Your answer must be every line of the data that contains "LivG".

....

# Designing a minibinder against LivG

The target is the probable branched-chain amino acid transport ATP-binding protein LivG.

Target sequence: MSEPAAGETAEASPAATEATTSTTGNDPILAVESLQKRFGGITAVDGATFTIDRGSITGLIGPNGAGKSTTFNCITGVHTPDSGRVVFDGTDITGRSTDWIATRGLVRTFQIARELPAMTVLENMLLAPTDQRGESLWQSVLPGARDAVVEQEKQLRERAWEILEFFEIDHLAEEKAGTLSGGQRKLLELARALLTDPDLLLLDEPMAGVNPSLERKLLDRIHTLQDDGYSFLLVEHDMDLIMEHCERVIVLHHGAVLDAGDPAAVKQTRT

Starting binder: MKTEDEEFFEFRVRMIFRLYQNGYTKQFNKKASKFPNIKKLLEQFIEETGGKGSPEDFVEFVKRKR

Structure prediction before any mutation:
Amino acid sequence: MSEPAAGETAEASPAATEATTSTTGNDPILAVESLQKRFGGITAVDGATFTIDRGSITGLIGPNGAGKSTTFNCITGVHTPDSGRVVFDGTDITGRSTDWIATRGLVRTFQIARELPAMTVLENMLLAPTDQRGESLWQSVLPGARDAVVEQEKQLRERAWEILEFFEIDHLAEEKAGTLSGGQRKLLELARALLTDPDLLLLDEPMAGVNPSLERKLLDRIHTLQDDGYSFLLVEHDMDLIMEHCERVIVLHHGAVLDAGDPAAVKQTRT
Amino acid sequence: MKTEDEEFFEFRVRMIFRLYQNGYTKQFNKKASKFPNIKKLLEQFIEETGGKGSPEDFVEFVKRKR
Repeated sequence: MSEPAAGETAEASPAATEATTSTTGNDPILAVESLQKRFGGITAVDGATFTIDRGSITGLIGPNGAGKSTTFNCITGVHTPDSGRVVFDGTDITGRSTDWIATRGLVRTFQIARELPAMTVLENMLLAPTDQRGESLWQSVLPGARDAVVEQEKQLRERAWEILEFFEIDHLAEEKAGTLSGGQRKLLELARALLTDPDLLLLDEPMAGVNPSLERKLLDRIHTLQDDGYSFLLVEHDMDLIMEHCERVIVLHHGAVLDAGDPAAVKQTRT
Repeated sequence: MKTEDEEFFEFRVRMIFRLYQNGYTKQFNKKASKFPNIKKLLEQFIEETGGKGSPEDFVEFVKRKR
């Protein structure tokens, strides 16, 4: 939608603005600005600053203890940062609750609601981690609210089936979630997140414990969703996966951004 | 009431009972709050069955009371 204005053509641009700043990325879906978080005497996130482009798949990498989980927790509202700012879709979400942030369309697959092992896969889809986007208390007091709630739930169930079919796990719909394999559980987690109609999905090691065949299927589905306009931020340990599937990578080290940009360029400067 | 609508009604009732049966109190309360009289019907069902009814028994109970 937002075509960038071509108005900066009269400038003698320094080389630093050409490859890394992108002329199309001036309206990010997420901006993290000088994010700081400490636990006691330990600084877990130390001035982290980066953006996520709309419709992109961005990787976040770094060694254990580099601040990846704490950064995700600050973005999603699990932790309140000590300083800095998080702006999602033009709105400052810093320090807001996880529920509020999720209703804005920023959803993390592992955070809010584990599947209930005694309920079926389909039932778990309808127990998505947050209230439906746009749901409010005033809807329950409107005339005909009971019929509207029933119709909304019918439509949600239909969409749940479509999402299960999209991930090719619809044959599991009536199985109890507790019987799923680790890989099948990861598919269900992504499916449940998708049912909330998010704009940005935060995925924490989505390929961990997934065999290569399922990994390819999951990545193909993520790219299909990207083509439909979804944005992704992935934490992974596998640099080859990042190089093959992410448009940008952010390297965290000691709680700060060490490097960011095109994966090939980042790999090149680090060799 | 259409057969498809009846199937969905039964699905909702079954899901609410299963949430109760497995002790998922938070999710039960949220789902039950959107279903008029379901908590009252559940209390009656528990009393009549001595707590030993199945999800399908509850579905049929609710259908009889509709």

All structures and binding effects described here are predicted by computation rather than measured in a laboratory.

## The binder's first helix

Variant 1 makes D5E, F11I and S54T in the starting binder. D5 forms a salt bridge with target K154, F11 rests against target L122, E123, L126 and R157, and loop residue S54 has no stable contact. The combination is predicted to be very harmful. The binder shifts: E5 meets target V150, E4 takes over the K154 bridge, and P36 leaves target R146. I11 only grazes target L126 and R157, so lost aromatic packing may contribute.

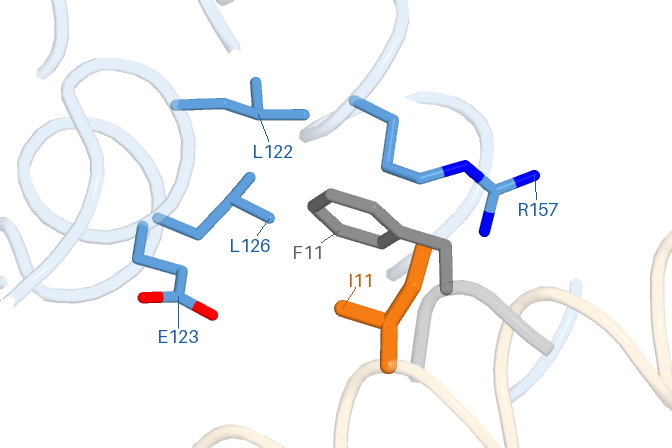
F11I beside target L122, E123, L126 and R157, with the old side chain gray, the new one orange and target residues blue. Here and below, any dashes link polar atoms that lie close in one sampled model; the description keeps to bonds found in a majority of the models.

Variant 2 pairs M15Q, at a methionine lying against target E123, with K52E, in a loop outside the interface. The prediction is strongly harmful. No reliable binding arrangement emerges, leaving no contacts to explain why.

....

* **SOLUTION TO THIS TASK**:
# Designing a minibinder against LivG
The target is the probable branched-chain amino acid transport ATP-binding protein LivG.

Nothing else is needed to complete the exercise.